Creature economy - again nothing special. Hunting down creatures for gold is the same as hunting down barbarians to stop them pillaging your lands. It's even easier because the creatures don't enter your territory so you go after them when you want to, rather than having to be proactive. The decision is simple, the AI decides how much military it needs for expansion and how much for the home guard. Whatever resources is left over can be used to create hunting stacks. The composition of the stacks will be based on the strongest monsters that are currently roaming. How many stacks it builds depends on how much resources it has - it will always build a stack of a given minimum strength. These stacks then patrol a given region, or just randomly move around the unclaimed territory while staying close to friendly ground.

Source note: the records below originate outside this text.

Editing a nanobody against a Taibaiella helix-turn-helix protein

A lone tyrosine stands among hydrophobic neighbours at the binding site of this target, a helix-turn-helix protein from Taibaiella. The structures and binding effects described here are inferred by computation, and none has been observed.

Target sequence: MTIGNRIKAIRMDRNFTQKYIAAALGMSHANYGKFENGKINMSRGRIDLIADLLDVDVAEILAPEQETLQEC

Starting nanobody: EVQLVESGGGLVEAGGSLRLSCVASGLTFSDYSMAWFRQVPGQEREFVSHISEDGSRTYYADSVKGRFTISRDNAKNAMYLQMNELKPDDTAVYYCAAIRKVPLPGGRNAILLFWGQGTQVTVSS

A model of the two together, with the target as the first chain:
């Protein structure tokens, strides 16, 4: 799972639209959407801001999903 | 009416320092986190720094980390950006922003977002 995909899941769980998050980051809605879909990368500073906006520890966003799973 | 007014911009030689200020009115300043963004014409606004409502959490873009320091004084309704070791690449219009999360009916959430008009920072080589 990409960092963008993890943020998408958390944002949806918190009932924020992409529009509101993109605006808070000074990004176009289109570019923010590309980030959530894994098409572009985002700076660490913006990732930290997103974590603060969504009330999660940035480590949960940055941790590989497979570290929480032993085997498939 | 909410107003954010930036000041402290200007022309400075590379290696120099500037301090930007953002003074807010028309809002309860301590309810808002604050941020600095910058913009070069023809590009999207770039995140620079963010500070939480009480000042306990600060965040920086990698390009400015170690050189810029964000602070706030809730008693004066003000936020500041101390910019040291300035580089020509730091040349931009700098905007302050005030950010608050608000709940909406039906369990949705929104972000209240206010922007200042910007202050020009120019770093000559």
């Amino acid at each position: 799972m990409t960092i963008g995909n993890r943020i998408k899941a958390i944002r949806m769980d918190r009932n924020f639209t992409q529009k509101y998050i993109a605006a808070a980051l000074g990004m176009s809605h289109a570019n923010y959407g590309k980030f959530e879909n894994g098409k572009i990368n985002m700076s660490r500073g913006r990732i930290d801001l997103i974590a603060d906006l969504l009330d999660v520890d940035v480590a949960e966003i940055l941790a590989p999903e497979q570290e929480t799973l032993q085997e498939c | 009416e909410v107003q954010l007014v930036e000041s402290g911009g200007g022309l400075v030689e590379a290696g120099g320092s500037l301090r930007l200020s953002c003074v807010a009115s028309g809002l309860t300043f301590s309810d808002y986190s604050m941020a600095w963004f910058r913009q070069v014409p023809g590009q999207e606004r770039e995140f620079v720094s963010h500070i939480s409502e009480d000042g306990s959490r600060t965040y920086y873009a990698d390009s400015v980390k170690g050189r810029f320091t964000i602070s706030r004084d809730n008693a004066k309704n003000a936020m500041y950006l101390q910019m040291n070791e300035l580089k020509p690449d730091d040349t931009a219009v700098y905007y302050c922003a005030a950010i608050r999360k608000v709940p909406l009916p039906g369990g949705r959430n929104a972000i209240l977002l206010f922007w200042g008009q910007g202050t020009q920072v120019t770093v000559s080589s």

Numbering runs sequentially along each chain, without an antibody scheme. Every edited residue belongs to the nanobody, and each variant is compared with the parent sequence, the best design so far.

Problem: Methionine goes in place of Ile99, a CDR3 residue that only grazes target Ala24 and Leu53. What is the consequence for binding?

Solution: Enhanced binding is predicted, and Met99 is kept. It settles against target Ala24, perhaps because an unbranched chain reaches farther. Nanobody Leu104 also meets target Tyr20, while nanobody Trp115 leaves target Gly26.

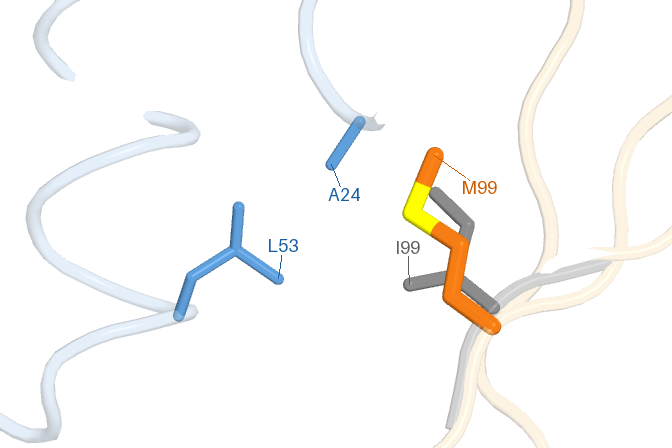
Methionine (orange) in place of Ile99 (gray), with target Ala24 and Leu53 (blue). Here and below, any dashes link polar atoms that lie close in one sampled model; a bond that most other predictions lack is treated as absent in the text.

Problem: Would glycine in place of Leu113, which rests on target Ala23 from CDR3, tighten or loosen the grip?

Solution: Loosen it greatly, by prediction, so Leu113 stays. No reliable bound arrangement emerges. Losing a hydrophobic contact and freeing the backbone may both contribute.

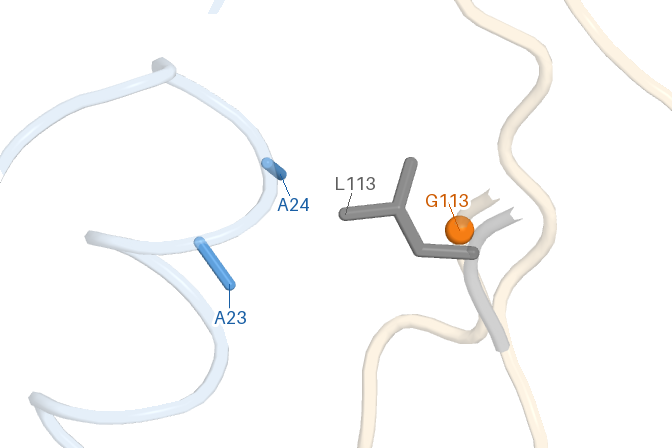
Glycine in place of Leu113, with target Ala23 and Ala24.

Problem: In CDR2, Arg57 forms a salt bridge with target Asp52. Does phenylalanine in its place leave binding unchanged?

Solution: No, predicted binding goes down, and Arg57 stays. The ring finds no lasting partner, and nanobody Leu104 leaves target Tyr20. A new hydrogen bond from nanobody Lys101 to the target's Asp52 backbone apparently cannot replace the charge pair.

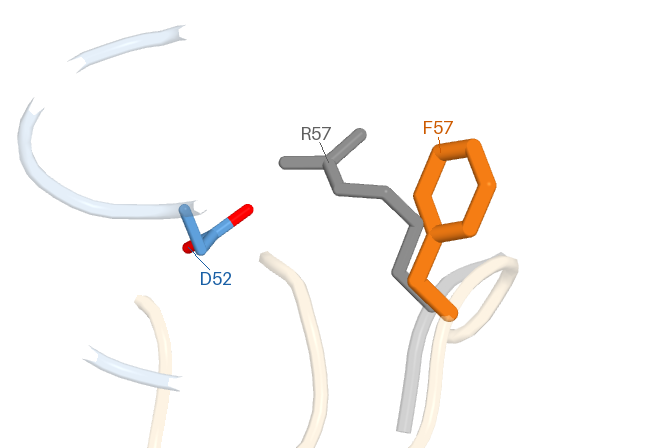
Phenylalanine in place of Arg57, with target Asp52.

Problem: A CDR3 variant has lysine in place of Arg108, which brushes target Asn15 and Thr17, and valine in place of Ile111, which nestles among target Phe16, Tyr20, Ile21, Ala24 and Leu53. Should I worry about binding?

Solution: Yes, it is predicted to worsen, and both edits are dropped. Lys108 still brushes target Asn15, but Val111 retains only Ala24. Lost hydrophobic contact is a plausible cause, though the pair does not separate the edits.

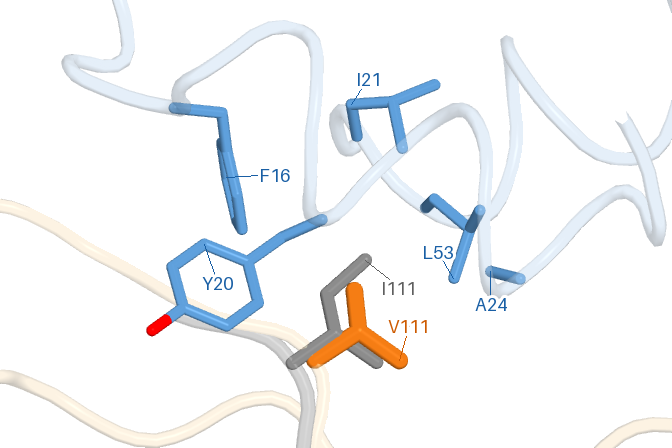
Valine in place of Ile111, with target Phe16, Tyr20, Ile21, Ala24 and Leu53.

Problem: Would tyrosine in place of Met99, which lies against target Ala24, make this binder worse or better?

They come back to heal and reinforce when damaged beyond a threshold.
Questing - this keeps being brought up as being complicated. It's not. You pop a quest location, it tells you to either go to another location, fight the monsters and bring back a goodie for reward, or to escort someone or something to another location for reward. Hunting stacks can be used to pop the quests. There's no time limit or anything special that needs doing, so if the target isn't too far away, it goes after it. The hunting stack that normally just patrols temporarily has a destination and it avoids monsters till it has done the quest.
Building - much less difficult than optimum city placement in Civ. Not even the avid players can agree on the best system for that, because terrain is so important. There is no special terrain in Elemental, only strategy resource which you should grab. You don't have to do city specialisation - it's not hard to realise you only need a market if you have a gold mine, or a school if you have a library. Otherwise, just expand the city in the direction with the most space. If you get a few conflicts, it's no big deal, not every city needs to grow beyond level 2 - in fact they shouldn't.
Strategic spells - much less complex than the strategic decisions for a Civ AI. Everything that AI has to do is strategic, because every decision has trade offs that are hard to quantify. Choosing civics based on current plans, setting the gold/science/culture/espionage ratios, deciding when to stop a city's growth to train a settler or worker... all these choices are hard enough for the player to make, they are even more difficult for the AI. Currently in Elemental, as a player your decisions are easy, because there is no penalty for making any decision. Essentially you can do everything, build everything, research everything - mostly because, due to the lack of penalties for expansion, your resource gathering grows exponentially. The AI can chose its order of research based on current priorities, just like a human. Currently, adding penalties for expansion would be a bad thing, because there is very little to do in the game as a builder and expanding is fast as you can is the only thing satisfying.
RPG - you didn't mention it but it keeps coming up. Heroes level up and you distribute some stats. Again, easy. The AI simply assigns a class to each hero. Spell Caster, Generic Melee, Generic Ranged, City Attacker, Hunter, Imbue Guy (this would be the Sovereign). The number of each the AI uses would depend on its falvour and play style. Each time one levels, the stats chosen are weighted towards improving the hero's effectiveness in its class, with a bit of randomness for variation. This is the same as how the Civ AI decides which promotions to give units (and in my opinion, deciding between extra jungle defence vs hills defence is more complicated than +2 strength vs +2 dexterity).
I'm not saying the AI is easy to make for any old programmer. It's still a very difficult job and needs a specialist. But based on how difficult it is as a player to "figure out" the ideal strategy for Elemental (1 game - maybe 2) vs Civ (years), I can safely assume that those strategic decisions that are hard for the player in Civ are even harder for the AI.